Using the records below, copy exactly the part that opens with the line holding "L66F overlaid on" and closes with the line holding "W7H and I5P", minus the pictures.

(Dataset Opens)

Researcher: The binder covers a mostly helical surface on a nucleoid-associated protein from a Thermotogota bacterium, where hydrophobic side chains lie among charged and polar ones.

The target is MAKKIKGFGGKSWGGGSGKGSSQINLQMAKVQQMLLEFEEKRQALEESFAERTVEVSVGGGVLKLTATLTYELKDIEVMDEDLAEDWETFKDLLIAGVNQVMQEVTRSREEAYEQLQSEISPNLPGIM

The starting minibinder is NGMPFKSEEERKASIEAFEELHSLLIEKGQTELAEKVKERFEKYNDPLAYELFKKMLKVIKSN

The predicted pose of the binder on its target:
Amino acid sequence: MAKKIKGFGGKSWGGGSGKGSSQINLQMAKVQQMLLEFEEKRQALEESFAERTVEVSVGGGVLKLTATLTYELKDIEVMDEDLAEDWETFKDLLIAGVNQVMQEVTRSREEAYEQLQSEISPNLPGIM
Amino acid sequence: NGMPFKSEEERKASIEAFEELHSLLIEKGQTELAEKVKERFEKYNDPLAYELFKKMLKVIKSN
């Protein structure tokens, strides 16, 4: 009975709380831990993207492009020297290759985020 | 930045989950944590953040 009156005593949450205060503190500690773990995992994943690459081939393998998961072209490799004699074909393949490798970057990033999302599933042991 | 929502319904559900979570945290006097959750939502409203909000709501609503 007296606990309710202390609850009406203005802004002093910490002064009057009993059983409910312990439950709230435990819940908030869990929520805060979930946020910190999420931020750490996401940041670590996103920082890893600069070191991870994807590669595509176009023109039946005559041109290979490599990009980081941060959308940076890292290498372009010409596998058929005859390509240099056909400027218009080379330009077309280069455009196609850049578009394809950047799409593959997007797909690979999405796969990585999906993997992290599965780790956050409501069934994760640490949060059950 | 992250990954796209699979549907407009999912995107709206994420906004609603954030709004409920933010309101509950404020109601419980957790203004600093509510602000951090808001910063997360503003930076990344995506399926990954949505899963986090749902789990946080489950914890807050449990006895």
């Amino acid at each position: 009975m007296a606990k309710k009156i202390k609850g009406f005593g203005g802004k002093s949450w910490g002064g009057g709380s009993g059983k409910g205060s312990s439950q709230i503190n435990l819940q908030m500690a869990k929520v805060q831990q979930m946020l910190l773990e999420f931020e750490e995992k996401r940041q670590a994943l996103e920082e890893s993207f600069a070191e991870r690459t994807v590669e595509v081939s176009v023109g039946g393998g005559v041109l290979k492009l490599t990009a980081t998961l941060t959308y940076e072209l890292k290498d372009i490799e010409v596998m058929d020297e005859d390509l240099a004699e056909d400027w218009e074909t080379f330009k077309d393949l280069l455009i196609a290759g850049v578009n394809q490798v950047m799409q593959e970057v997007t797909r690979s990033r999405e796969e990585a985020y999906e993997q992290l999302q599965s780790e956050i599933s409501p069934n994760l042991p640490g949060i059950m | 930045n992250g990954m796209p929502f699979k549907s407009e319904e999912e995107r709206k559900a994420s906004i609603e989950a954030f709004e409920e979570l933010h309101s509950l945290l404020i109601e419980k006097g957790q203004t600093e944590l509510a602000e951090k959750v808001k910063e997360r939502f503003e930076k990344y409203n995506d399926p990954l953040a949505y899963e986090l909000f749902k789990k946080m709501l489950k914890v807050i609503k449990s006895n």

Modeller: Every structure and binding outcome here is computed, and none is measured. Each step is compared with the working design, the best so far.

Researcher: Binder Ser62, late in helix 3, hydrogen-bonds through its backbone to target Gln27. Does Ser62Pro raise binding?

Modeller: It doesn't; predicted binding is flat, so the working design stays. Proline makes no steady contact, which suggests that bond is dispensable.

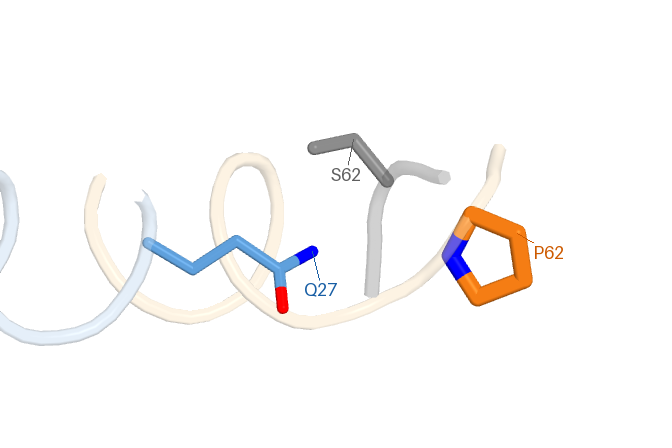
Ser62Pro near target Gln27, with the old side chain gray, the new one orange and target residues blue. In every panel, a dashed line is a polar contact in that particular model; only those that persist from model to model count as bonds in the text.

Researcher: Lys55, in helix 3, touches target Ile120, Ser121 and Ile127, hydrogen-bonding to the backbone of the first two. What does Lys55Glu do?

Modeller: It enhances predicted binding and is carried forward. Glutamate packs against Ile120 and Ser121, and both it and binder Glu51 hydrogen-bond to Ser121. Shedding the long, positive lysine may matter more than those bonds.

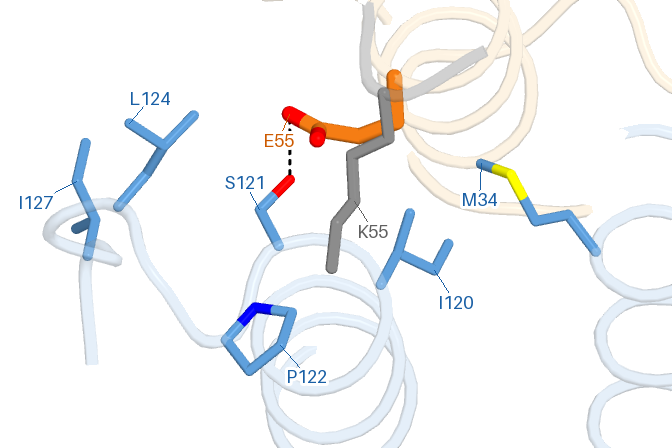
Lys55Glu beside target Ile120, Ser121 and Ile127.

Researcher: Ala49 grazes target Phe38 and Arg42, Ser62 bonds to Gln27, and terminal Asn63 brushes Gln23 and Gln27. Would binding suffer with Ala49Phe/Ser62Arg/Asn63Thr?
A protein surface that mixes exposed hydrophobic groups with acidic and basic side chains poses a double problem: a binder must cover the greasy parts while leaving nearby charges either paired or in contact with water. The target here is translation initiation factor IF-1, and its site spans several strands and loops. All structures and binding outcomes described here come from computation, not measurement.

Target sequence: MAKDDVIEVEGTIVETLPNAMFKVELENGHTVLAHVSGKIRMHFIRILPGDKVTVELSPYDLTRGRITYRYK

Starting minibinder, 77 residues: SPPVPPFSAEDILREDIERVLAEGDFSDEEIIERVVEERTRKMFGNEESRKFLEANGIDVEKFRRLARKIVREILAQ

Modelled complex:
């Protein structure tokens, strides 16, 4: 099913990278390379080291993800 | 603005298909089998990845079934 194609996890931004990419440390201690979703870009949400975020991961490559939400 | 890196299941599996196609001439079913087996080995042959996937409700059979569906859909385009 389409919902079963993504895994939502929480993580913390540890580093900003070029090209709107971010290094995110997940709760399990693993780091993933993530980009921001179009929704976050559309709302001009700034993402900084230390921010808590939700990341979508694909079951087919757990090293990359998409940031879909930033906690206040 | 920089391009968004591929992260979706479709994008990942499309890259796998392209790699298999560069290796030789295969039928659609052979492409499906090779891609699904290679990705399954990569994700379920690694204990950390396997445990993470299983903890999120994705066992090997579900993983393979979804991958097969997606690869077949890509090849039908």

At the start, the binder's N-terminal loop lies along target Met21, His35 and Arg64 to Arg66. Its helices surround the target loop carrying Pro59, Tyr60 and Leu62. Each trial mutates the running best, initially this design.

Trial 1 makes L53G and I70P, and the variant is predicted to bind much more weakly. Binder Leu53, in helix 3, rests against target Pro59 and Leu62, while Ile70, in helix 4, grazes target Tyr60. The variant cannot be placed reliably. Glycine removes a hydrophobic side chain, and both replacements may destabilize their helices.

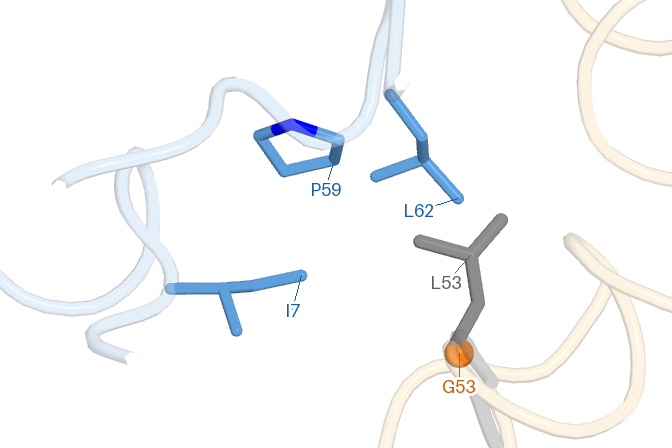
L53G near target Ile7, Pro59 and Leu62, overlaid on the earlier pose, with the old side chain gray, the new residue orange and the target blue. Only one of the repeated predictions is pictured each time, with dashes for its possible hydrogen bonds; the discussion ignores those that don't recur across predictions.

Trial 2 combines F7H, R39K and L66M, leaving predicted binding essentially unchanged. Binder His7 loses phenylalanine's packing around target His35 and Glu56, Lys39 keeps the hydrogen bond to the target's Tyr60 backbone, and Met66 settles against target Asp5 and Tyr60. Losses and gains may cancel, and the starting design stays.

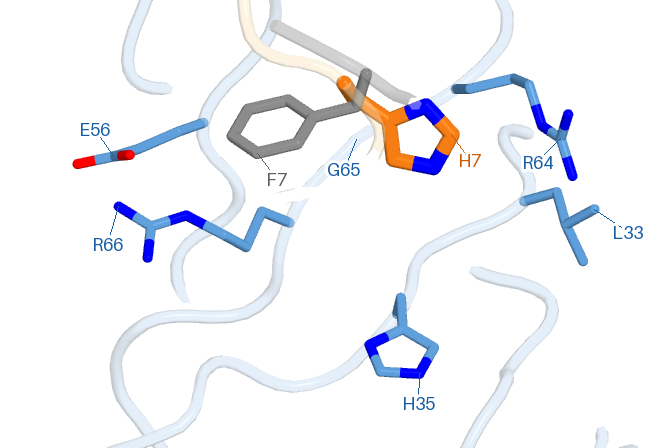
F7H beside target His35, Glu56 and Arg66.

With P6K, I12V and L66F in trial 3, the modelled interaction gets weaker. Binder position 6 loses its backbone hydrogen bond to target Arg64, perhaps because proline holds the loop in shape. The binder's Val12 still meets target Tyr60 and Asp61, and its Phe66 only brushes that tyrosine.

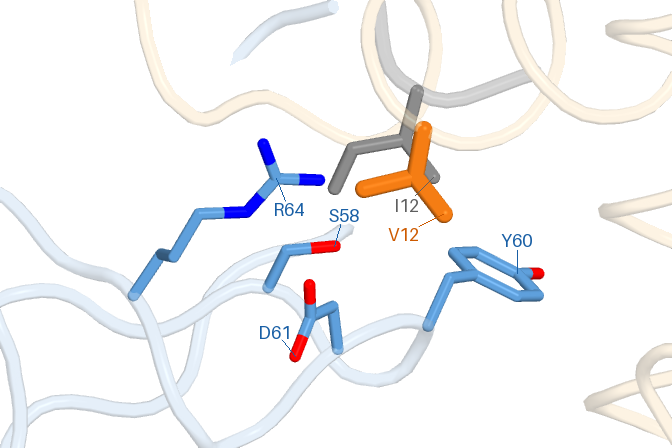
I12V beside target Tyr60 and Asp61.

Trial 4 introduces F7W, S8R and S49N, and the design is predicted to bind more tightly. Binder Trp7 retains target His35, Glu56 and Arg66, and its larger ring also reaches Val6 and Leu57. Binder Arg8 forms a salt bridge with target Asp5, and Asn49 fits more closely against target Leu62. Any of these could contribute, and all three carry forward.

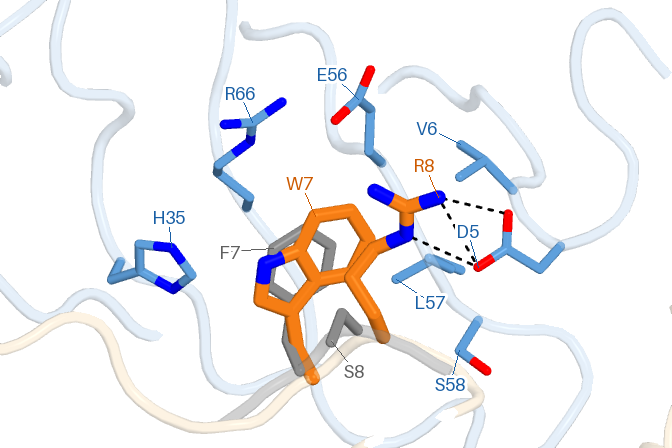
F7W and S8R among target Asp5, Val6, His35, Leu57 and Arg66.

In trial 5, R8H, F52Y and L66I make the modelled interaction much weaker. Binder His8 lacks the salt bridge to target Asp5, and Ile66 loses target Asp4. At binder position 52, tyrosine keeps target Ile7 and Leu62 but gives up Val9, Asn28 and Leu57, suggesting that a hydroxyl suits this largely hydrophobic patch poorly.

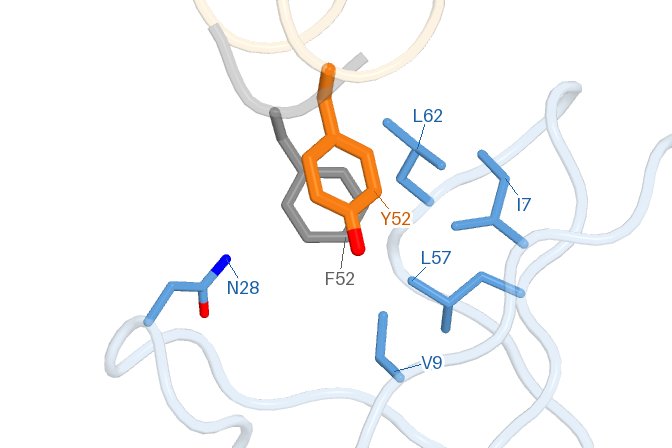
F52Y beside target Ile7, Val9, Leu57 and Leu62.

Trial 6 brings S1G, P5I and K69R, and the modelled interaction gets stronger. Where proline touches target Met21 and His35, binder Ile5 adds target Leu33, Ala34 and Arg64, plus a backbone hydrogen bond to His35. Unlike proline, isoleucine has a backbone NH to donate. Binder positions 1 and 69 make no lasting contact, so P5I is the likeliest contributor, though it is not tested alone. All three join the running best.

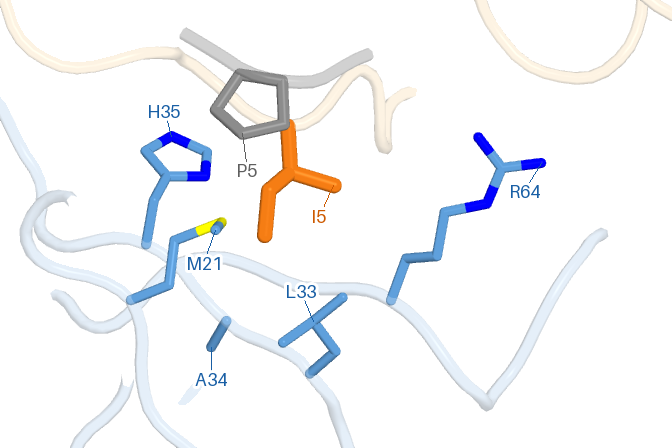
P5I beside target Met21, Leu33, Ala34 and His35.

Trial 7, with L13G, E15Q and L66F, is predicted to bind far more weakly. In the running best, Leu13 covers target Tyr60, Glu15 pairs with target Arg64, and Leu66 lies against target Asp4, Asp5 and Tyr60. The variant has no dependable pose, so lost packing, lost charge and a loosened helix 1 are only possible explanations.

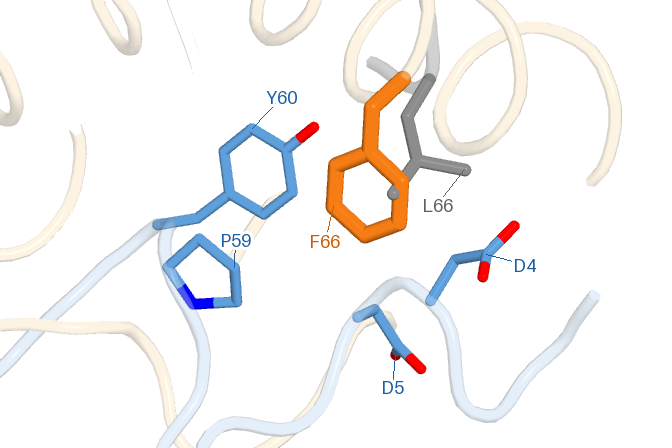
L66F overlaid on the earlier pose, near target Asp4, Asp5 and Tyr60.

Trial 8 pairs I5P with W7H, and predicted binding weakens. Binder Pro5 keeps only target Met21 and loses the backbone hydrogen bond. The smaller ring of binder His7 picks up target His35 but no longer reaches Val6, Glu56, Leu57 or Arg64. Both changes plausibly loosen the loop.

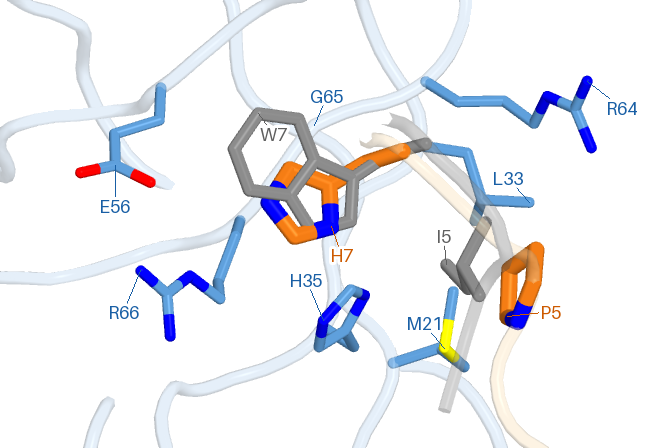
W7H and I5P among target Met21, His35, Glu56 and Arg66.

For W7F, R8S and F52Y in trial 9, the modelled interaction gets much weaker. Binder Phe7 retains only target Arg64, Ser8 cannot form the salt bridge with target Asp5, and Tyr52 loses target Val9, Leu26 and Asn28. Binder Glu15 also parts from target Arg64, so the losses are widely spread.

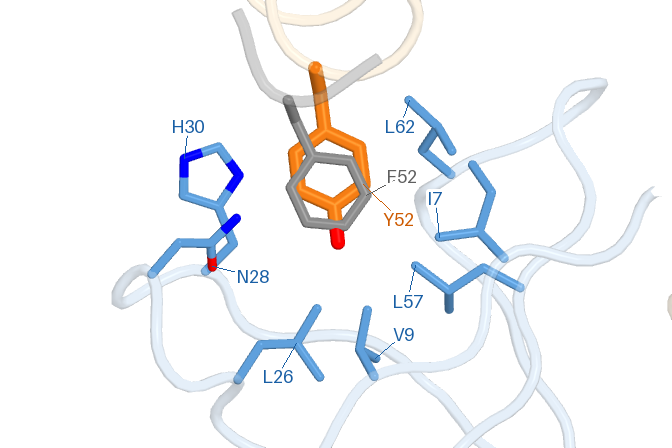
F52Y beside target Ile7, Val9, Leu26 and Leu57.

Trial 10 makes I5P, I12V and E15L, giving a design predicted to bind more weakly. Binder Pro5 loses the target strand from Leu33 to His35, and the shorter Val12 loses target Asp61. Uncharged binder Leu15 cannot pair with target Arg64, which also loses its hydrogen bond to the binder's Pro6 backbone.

(Dataset Closes)

◆ Exercise output ◆
L66F overlaid on the earlier pose, near target Asp4, Asp5 and Tyr60.

Trial 8 pairs I5P with W7H, and predicted binding weakens. Binder Pro5 keeps only target Met21 and loses the backbone hydrogen bond. The smaller ring of binder His7 picks up target His35 but no longer reaches Val6, Glu56, Leu57 or Arg64. Both changes plausibly loosen the loop.

W7H and I5P among target Met21, His35, Glu56 and Arg66.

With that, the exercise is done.